Во время разговора, длившегося довольно долго, дольше, чем было запланировано, мы затрагивали многие темы. Роберт Кеннеди, которого при жизни в Америке все величали «Бобби», произвел, помню, впечатление человека незаурядного, несомненно, умного, хорошо подготовленного, обладающего быстрой, почти мгновенной реакцией, волевого, временами жесткого. Жесткость, правда, относилась не к нам. Сенатор, как и надлежит хозяину, был с гостями корректен, даже любезен. Но во время нашей беседы его соединили по телефону с Женевой, откуда ему позвонил кто-то из его сотрудников.
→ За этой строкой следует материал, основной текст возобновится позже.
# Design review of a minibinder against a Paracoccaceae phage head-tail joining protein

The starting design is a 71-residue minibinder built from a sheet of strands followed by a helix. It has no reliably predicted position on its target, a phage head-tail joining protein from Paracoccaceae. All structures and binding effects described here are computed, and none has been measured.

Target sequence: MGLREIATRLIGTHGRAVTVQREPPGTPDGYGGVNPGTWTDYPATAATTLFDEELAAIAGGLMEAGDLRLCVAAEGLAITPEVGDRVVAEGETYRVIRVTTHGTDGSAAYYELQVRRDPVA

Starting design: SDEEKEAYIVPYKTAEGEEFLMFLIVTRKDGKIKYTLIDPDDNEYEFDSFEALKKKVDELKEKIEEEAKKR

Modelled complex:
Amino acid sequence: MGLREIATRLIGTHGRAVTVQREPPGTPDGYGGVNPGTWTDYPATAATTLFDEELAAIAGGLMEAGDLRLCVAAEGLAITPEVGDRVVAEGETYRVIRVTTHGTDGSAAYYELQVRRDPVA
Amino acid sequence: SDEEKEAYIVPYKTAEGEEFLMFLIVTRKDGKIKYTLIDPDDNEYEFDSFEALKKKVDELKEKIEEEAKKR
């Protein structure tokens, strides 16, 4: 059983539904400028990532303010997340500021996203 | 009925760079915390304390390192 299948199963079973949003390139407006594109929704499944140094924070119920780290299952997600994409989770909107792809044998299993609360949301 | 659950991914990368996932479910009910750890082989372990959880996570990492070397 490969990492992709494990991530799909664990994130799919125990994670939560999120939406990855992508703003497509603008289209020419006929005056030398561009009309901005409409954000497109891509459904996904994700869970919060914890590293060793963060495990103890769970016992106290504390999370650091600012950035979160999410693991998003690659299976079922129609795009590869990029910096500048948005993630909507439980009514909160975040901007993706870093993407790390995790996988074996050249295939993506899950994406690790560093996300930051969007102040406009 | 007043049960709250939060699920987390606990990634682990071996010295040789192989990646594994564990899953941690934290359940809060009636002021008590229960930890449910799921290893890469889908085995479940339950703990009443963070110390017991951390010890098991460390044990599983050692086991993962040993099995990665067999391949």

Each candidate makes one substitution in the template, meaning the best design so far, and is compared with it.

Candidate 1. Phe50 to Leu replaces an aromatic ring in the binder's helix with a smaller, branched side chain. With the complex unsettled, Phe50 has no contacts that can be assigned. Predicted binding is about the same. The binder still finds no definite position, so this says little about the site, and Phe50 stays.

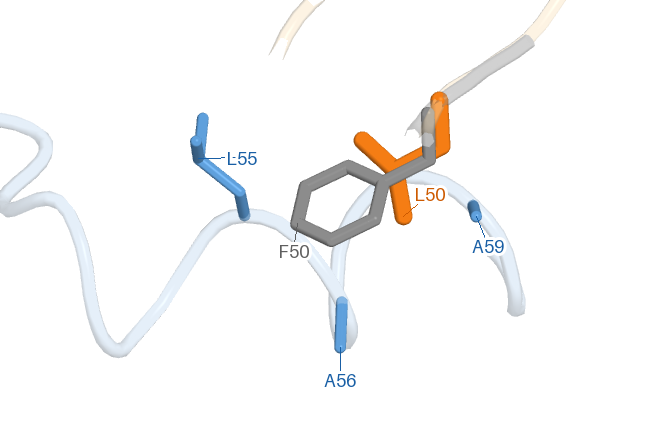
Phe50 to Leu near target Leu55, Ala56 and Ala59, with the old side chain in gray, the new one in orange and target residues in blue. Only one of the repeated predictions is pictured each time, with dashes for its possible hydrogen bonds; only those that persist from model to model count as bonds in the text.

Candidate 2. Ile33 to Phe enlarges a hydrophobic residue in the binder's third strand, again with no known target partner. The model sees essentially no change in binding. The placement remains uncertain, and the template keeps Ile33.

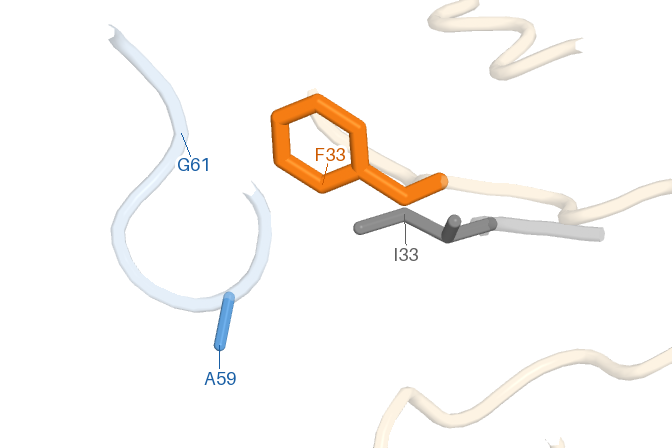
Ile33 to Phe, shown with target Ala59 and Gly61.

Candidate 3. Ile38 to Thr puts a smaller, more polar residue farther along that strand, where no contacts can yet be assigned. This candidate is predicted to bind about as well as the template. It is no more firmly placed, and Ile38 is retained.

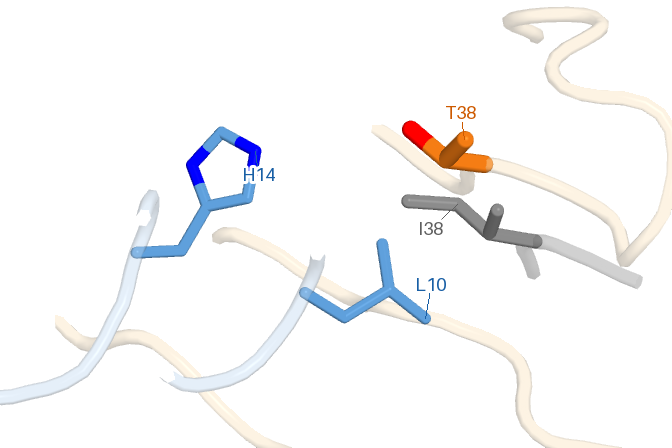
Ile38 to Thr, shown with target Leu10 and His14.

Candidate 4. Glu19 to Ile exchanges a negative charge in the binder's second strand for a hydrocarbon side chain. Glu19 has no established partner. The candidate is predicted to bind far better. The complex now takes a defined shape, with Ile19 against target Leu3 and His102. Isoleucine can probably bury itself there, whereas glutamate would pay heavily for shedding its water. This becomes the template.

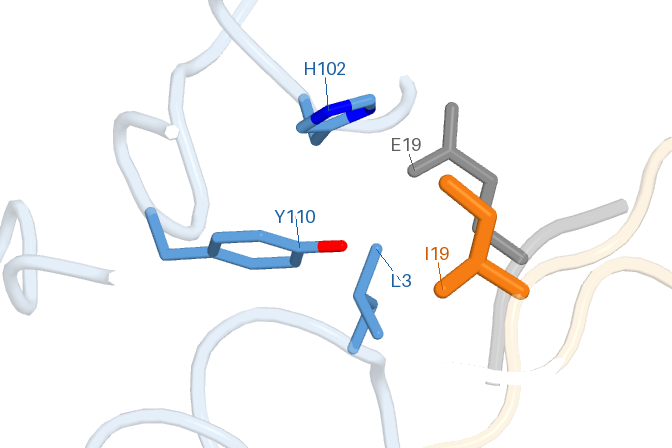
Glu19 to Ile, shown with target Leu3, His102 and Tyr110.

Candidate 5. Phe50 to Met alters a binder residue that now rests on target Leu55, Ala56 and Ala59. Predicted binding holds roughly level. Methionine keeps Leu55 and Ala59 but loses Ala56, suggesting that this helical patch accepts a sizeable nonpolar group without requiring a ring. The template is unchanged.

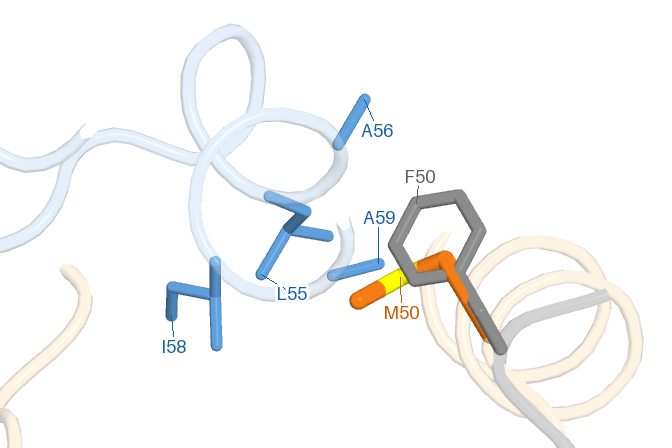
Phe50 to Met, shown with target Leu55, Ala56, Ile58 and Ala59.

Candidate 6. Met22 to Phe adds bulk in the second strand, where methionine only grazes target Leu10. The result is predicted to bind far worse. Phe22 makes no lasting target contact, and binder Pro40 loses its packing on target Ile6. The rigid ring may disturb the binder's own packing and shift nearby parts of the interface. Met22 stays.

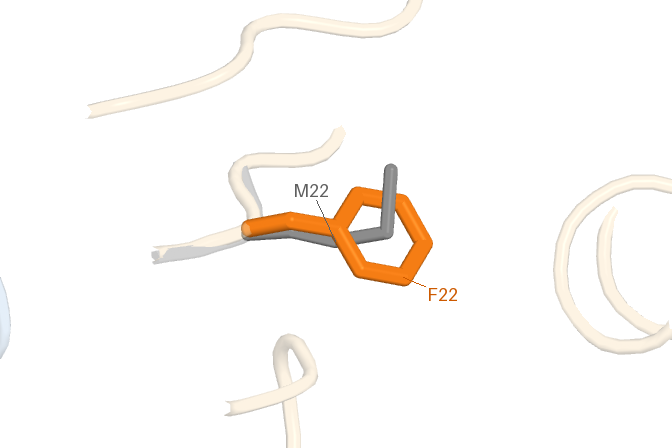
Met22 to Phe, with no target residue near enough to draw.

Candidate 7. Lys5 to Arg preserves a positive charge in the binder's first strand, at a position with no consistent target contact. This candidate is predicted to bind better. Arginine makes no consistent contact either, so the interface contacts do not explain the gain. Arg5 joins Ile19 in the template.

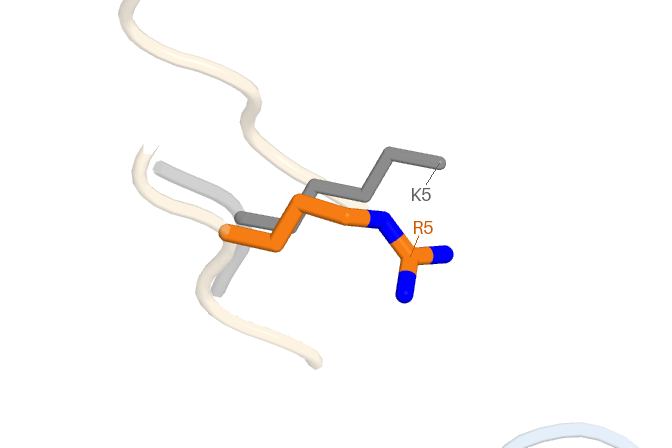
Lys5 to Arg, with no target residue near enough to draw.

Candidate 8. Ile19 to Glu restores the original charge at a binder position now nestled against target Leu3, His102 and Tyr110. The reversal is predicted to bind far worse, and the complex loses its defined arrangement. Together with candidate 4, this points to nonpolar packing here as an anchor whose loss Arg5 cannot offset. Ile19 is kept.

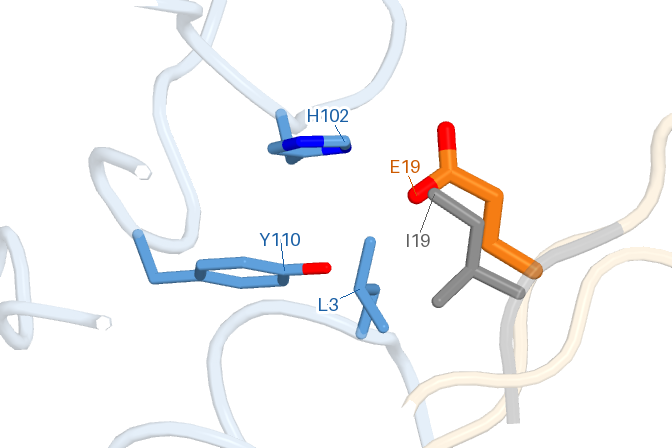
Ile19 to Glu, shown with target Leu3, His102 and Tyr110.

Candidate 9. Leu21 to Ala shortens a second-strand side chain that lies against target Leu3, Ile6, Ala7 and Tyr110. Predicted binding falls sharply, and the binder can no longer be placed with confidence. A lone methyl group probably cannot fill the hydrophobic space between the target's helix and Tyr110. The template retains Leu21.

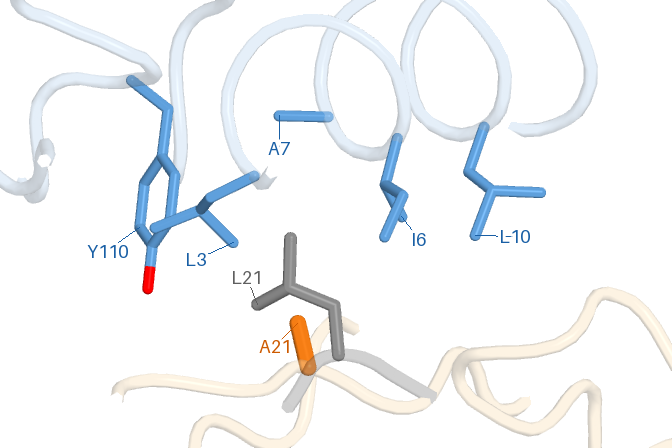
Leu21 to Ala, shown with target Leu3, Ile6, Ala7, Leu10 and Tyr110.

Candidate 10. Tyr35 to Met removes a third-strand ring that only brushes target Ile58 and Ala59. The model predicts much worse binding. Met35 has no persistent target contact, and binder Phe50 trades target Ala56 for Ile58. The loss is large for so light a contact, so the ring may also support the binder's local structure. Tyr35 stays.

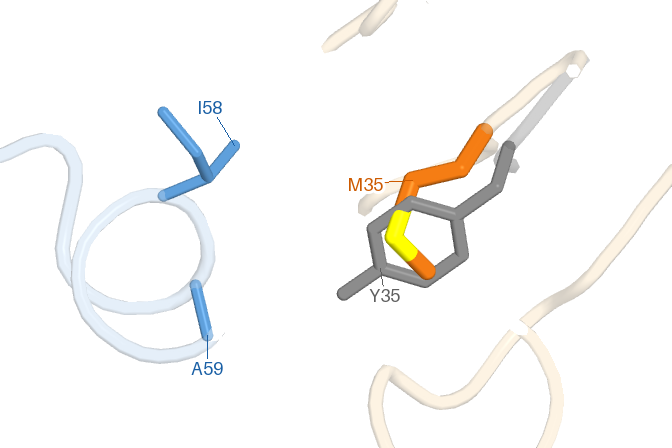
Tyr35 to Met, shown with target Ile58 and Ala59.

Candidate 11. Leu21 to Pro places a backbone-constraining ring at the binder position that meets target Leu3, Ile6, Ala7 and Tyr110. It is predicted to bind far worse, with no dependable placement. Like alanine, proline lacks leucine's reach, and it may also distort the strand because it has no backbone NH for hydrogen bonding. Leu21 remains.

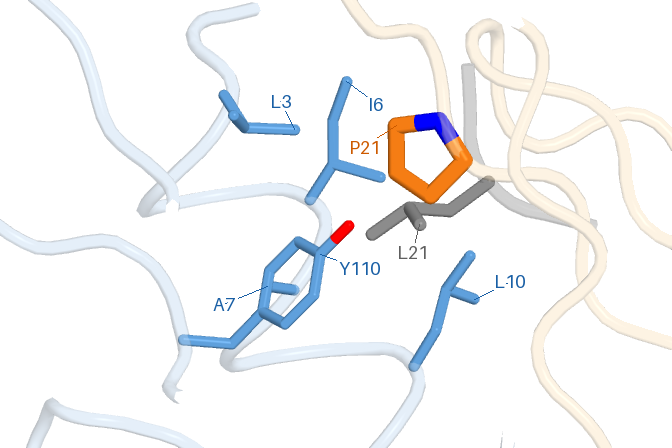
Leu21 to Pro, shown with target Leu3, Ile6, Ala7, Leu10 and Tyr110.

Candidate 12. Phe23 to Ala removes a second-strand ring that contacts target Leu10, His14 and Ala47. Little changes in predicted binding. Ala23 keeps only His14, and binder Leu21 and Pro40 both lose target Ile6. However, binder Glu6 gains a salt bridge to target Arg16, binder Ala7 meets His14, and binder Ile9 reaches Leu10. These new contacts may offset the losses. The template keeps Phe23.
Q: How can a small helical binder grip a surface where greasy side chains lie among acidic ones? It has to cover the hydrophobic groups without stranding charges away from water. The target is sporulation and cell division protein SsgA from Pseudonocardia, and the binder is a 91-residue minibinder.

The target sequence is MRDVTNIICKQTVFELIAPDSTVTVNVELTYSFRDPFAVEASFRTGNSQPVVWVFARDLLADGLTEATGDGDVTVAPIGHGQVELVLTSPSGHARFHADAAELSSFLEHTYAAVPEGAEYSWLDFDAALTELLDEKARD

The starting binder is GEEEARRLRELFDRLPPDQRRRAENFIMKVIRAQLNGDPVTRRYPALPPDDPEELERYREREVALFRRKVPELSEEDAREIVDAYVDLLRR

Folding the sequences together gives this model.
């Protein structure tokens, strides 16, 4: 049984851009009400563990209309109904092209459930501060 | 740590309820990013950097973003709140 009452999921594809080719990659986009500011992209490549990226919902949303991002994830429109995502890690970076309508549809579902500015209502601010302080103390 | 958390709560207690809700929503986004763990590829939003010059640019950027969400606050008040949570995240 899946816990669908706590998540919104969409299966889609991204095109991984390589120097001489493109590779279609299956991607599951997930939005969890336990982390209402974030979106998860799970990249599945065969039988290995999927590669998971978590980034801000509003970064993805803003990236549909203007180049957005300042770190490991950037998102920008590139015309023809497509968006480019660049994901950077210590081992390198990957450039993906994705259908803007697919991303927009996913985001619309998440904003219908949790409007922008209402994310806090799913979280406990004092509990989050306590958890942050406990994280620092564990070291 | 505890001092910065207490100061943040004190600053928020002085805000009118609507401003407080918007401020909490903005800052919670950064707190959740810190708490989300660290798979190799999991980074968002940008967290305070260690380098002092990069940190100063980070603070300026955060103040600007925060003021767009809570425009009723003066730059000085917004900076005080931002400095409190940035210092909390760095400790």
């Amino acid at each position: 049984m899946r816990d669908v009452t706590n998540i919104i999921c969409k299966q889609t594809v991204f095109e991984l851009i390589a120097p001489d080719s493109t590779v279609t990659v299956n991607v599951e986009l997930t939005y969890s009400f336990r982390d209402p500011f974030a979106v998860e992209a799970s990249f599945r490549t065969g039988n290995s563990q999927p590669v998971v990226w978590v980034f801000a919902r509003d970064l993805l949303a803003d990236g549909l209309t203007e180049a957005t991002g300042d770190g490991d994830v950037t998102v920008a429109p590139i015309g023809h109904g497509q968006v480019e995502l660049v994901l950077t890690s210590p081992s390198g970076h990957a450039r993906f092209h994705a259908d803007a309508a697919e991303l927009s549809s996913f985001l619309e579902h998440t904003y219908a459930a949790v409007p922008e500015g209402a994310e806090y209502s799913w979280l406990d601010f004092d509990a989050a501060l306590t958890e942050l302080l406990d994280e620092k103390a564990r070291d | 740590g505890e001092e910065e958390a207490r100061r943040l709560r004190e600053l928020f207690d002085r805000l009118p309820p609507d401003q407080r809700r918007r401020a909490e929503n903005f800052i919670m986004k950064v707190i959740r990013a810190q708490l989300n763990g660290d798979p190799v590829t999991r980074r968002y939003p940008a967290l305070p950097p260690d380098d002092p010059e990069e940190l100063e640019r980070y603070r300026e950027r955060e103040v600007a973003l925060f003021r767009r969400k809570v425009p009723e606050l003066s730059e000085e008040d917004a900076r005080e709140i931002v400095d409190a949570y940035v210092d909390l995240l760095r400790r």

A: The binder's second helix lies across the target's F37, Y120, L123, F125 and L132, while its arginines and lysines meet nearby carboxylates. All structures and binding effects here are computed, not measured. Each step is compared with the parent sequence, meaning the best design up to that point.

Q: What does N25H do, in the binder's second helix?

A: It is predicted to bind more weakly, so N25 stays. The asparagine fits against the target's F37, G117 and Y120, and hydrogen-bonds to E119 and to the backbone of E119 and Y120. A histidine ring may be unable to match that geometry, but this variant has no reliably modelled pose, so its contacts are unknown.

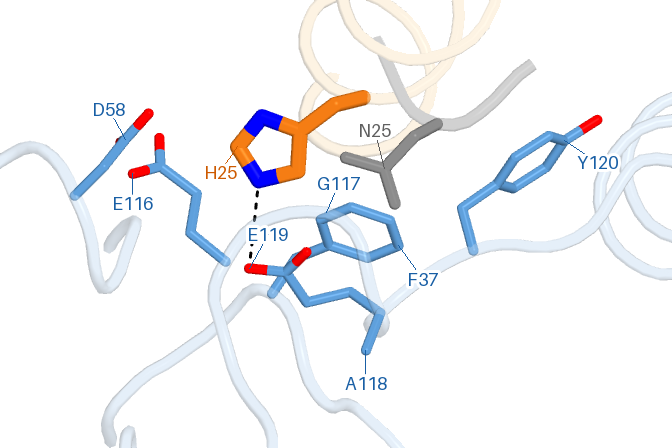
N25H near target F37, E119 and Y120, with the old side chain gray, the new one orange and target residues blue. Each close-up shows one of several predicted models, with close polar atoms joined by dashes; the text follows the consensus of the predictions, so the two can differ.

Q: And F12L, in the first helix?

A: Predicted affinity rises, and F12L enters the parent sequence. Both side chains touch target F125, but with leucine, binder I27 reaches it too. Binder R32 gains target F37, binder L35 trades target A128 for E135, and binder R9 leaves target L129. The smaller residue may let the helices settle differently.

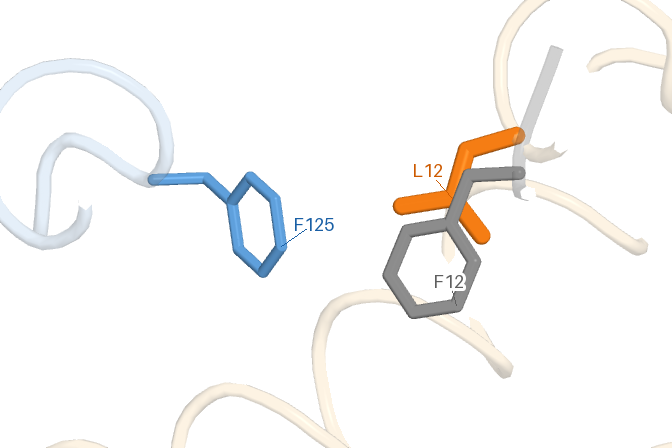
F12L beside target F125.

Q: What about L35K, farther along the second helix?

Мы оказались невольными свидетелями этого короткого разговора. Речь шла о «раунде Кеннеди». Сенатор был чем-то очень недоволен, на скулах его заходили желваки, брови насупились, голос стал резким, он властно бросал отрывистые, злые фразы.
Разговаривая с сенатором, мы все время ощущали его, если можно так выразиться, напружиненность, даже тогда, когда шутил, улыбаясь лицом, но не глазами, он был как бы готов к прыжку. Много знал, был хорошо информирован в самых различных вопросах внутренней и мировой политики, отвечал быстро, формулировал четко, точно, я бы сказал, отточенно. Впрочем, это относится к политике. Стоило нашей беседе выйти за круг обычных для него тем, стоило разговору принять несколько отвлеченный, просто человеческий характер, как куда что девалось. Исчезли и стремительная реакция, и четкость мысли. Сразу почувствовалось, что наш собеседник, оказавшись в сфере для него непривычной, почувствовал себя как-то, пожалуй, неуютно.
Конечно, трудно, основываясь на одном, хотя бы и продолжительном, разговоре, пускаться в обобщения. Но если говорить о первом (для меня обычно очень важном) впечатлении, то мне представилось тогда, что Роберт Кеннеди — человек одного интереса, в какой-то степени плоский, целиком и полностью замкнутый на политику, чувствующий себя привычно и свободно лишь в ее сфере. Впрочем, к Роберту Кеннеди, его личности, деятельности, сильным и слабым сторонам мы еще вернемся.
...Разговор касается семейства Кеннеди, его истории богатств, нынешнего его положения и планов на будущее. В ответ на наши вопросы Роберт рассказывает о своем отце, дедах, о семействе Кеннеди. Семейство это ирландское. Прадед братьев покинул родину и в поисках счастья отправился за океан. Нельзя сказать, чтобы ирландцам очень уж повезло в Америке. Миллионерами стали единицы, зато полицейских-ирландцев очень много — такова традиция. Покойный Джон Кеннеди острил как-то: «Ирландцы поставляют Соединенным Штатам полицейских и президентов». Впрочем, насчет президентов — преувеличение: Кеннеди первый.
Но дед президента выбился в люди. И дело здесь не только в его хватке бизнесмена, но и в том поле, на котором он решил собирать свою жатву. Поселившись в Бостоне, Патрик Дж. Кеннеди начал свою карьеру как содержатель трактира. Строгие убеждения верующего католика нисколько не мешали ему спаивать сограждан. Одним словом, к концу жизни он уже более или менее процветающий буржуа, член муниципального совета Бостона, а незадолго до смерти был избран в сенат штата Массачусетс.
Во всяком случае, своему сыну Джозефу старик оставил налаженное дело и счет в банке, а также вполне солидные пакеты акций баров, угольной компании, фирмы по оптовой продаже спиртных напитков и банка средних размеров.
Высокий, рыжеволосый и голубоглазый Джозеф Кеннеди, гроза юных леди Бостона, был человеком властным и честолюбивым. Его бесило то, что спесивая бостонская знать и близко не подпускала к себе сына трактирщика. Тогда-то и встретил он красавицу Розу Фитцджеральд — украшение великосветских балов города, дочь Джона Фитцджеральда по кличке Хани Фитц — «милашка Фитц», человека, которому бостонские воротилы 40 лет подряд доверяли пост мэра города. Кстати, дедушка Фитц дожил до того дня, когда его внук стал сенатором Соединенных Штатов. Рассказывают, что, узнав о столь радостном событии, старикан, презрев возраст, на радостях забрался на стол и начал отплясывать огненную джигу, напевая при этом сентиментальный боевик прошлого века «Моя милая Аделаида».